◆ Task to complete ◆
Give every line of the listing word for word, beginning at the first and including the line with "The predicted pose" as the last.

-- Opening Marker --

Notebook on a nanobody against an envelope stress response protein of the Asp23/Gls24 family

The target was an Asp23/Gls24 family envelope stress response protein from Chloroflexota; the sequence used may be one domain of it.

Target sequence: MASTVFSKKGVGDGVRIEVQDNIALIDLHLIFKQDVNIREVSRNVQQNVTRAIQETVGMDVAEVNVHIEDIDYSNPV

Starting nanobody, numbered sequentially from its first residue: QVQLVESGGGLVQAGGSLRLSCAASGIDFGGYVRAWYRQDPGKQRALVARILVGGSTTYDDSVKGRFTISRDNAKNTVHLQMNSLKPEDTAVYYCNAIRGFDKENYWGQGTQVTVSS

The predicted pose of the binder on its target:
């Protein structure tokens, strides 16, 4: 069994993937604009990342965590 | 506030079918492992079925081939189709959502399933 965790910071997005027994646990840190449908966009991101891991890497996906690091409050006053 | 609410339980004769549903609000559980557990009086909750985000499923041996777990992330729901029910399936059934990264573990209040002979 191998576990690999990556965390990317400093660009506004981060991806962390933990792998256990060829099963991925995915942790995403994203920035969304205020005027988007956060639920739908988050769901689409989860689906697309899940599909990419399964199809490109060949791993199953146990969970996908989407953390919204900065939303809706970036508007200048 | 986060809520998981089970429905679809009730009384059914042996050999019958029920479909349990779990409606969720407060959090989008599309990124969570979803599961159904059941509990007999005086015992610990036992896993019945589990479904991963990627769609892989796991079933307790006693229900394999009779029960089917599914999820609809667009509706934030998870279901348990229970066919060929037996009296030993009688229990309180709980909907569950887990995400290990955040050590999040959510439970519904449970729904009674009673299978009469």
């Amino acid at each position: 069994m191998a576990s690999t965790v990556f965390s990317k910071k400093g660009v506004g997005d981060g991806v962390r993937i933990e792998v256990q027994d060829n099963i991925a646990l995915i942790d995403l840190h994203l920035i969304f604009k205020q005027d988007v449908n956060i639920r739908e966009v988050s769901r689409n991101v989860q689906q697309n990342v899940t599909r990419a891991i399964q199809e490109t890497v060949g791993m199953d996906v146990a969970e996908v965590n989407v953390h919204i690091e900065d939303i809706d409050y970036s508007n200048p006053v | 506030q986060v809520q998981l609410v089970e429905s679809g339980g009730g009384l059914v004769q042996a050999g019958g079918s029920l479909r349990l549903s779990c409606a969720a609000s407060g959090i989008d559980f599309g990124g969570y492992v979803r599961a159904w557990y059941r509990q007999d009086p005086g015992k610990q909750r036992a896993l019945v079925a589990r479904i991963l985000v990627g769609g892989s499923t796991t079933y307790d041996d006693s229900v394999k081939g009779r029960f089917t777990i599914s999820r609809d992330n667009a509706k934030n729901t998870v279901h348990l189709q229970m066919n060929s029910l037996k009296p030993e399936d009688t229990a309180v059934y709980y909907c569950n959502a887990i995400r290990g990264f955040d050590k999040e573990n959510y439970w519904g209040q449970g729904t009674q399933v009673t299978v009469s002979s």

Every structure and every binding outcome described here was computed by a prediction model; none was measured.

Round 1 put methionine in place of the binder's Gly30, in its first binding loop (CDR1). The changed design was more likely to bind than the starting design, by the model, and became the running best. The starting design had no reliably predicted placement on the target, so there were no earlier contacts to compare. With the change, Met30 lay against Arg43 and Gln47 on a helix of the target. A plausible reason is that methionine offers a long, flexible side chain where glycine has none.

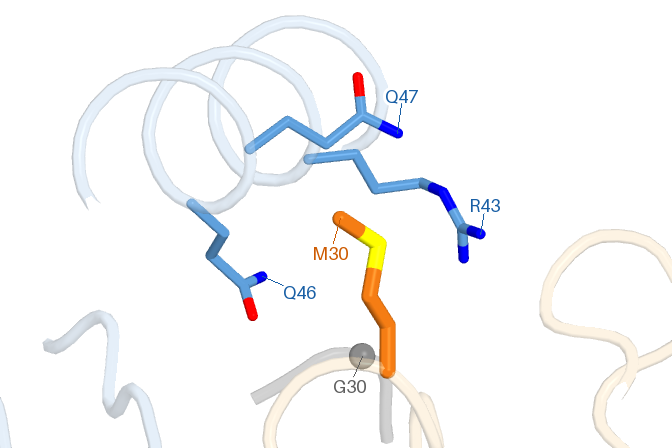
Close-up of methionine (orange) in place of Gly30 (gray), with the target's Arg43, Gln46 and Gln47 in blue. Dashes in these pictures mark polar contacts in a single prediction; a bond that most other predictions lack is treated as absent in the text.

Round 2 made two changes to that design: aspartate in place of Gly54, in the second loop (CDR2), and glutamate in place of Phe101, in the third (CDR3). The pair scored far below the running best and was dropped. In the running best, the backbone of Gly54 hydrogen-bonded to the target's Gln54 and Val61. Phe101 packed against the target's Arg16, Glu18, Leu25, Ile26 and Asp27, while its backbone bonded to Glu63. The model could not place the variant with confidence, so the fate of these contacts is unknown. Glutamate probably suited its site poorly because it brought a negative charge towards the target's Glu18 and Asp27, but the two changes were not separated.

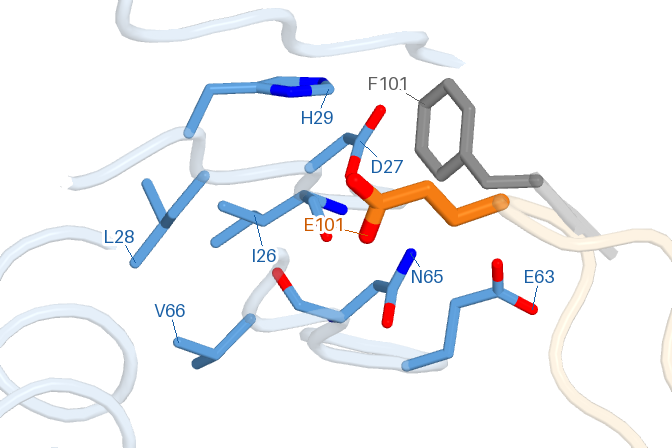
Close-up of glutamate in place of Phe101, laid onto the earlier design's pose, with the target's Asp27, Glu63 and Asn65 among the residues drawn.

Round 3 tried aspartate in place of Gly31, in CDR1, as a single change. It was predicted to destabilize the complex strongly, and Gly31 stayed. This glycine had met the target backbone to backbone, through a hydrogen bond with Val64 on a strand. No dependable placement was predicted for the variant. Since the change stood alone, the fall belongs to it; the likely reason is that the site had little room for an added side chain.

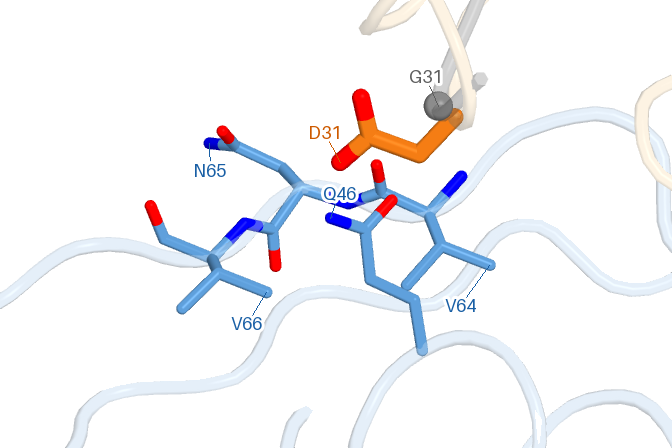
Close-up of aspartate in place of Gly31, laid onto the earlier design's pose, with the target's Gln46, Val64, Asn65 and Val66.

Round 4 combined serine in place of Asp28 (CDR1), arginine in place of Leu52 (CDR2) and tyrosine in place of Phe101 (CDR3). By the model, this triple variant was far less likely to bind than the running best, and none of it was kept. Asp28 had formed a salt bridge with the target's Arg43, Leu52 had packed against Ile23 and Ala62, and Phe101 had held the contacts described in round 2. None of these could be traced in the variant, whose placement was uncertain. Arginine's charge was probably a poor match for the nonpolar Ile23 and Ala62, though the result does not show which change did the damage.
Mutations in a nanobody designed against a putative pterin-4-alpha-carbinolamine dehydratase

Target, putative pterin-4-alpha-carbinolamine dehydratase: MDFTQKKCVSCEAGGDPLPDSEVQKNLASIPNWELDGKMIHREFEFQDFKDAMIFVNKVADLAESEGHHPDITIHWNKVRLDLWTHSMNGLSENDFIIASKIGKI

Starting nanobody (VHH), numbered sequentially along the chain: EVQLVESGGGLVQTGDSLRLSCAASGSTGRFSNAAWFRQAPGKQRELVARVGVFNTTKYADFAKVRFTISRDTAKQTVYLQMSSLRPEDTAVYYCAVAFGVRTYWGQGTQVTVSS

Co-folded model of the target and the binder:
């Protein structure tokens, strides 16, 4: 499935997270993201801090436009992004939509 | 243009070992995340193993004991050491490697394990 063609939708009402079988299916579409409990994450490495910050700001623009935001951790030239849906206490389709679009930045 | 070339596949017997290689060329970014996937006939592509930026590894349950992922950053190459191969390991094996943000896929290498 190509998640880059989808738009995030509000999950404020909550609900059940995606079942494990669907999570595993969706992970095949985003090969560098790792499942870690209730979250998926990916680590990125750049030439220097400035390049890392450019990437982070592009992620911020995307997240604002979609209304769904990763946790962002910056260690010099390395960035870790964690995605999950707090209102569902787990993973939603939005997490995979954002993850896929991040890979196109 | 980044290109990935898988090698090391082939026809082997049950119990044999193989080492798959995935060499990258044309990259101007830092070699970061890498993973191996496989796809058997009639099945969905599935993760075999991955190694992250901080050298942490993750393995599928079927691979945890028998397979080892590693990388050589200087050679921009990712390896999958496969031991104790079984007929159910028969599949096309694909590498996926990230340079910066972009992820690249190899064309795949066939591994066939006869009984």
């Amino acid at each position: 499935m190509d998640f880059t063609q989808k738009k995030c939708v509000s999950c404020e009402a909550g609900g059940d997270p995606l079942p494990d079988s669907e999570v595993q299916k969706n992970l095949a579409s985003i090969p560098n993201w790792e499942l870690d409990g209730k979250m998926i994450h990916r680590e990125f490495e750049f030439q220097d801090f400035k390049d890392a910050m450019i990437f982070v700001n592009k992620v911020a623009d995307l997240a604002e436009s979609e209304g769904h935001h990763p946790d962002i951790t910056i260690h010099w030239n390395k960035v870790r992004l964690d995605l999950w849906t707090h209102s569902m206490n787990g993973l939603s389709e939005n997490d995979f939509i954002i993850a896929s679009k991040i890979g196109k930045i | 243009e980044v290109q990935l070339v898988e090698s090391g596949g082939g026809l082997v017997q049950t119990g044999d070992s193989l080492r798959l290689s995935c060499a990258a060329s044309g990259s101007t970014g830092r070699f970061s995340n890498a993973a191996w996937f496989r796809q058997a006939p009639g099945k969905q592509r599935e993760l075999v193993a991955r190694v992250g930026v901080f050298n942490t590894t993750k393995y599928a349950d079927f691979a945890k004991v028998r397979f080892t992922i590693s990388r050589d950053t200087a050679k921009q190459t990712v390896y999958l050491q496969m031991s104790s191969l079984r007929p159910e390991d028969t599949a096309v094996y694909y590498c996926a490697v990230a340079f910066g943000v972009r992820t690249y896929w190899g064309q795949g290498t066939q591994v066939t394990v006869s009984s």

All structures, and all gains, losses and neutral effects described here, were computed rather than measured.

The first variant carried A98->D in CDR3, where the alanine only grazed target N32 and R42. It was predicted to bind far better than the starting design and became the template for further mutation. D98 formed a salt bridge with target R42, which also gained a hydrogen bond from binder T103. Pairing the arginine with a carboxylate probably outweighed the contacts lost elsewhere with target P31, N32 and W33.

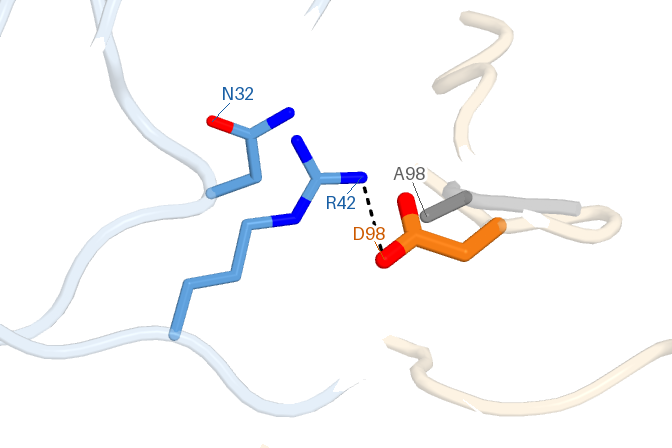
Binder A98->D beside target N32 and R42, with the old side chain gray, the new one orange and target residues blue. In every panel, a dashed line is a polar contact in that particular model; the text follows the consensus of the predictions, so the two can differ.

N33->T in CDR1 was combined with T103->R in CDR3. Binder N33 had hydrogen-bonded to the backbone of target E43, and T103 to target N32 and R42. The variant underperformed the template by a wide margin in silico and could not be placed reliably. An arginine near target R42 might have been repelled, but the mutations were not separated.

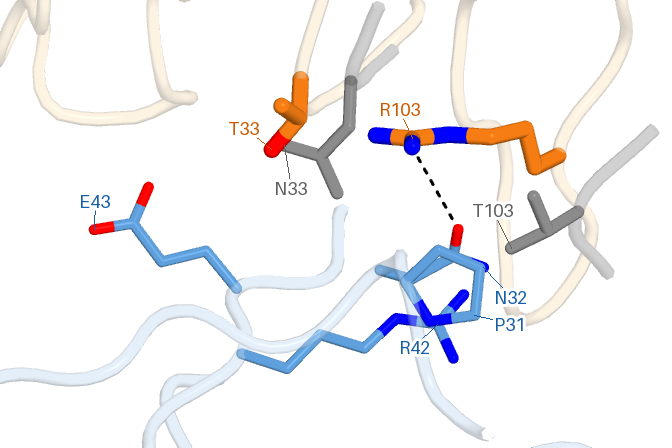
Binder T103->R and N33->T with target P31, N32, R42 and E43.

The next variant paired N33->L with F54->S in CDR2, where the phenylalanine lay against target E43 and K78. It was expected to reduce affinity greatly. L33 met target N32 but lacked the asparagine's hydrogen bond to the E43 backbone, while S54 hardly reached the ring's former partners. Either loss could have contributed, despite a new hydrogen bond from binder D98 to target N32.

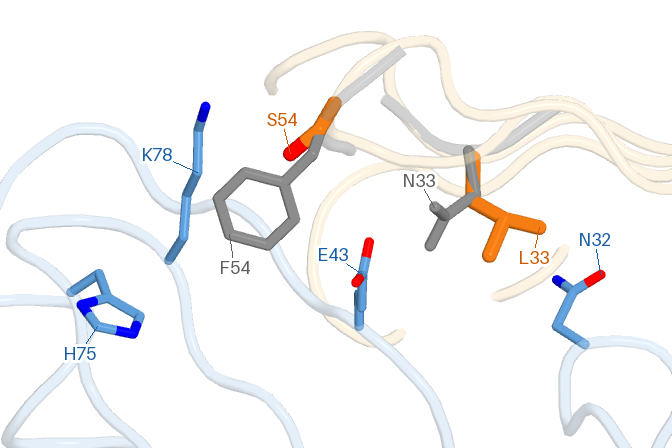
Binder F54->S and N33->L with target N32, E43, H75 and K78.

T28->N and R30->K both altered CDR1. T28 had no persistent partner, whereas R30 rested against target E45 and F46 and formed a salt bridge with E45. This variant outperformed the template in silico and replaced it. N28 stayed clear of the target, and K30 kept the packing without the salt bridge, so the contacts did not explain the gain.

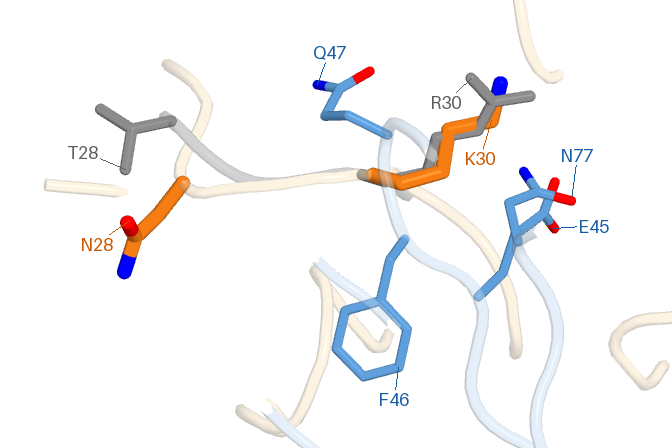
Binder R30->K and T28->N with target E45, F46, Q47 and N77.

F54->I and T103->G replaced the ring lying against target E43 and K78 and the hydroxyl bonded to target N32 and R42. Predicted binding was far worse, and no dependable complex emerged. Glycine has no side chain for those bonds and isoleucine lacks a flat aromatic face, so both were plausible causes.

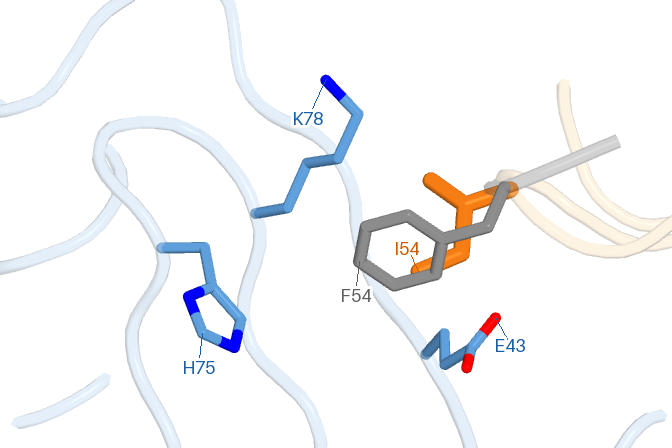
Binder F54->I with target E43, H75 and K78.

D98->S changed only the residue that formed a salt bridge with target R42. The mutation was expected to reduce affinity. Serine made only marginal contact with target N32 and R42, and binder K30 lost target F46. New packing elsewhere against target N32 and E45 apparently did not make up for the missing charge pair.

-- Closing Marker --

◆ Expected answer ◆
Notebook on a nanobody against an envelope stress response protein of the Asp23/Gls24 family

The target was an Asp23/Gls24 family envelope stress response protein from Chloroflexota; the sequence used may be one domain of it.

Target sequence: MASTVFSKKGVGDGVRIEVQDNIALIDLHLIFKQDVNIREVSRNVQQNVTRAIQETVGMDVAEVNVHIEDIDYSNPV

Starting nanobody, numbered sequentially from its first residue: QVQLVESGGGLVQAGGSLRLSCAASGIDFGGYVRAWYRQDPGKQRALVARILVGGSTTYDDSVKGRFTISRDNAKNTVHLQMNSLKPEDTAVYYCNAIRGFDKENYWGQGTQVTVSS

The predicted pose of the binder on its target:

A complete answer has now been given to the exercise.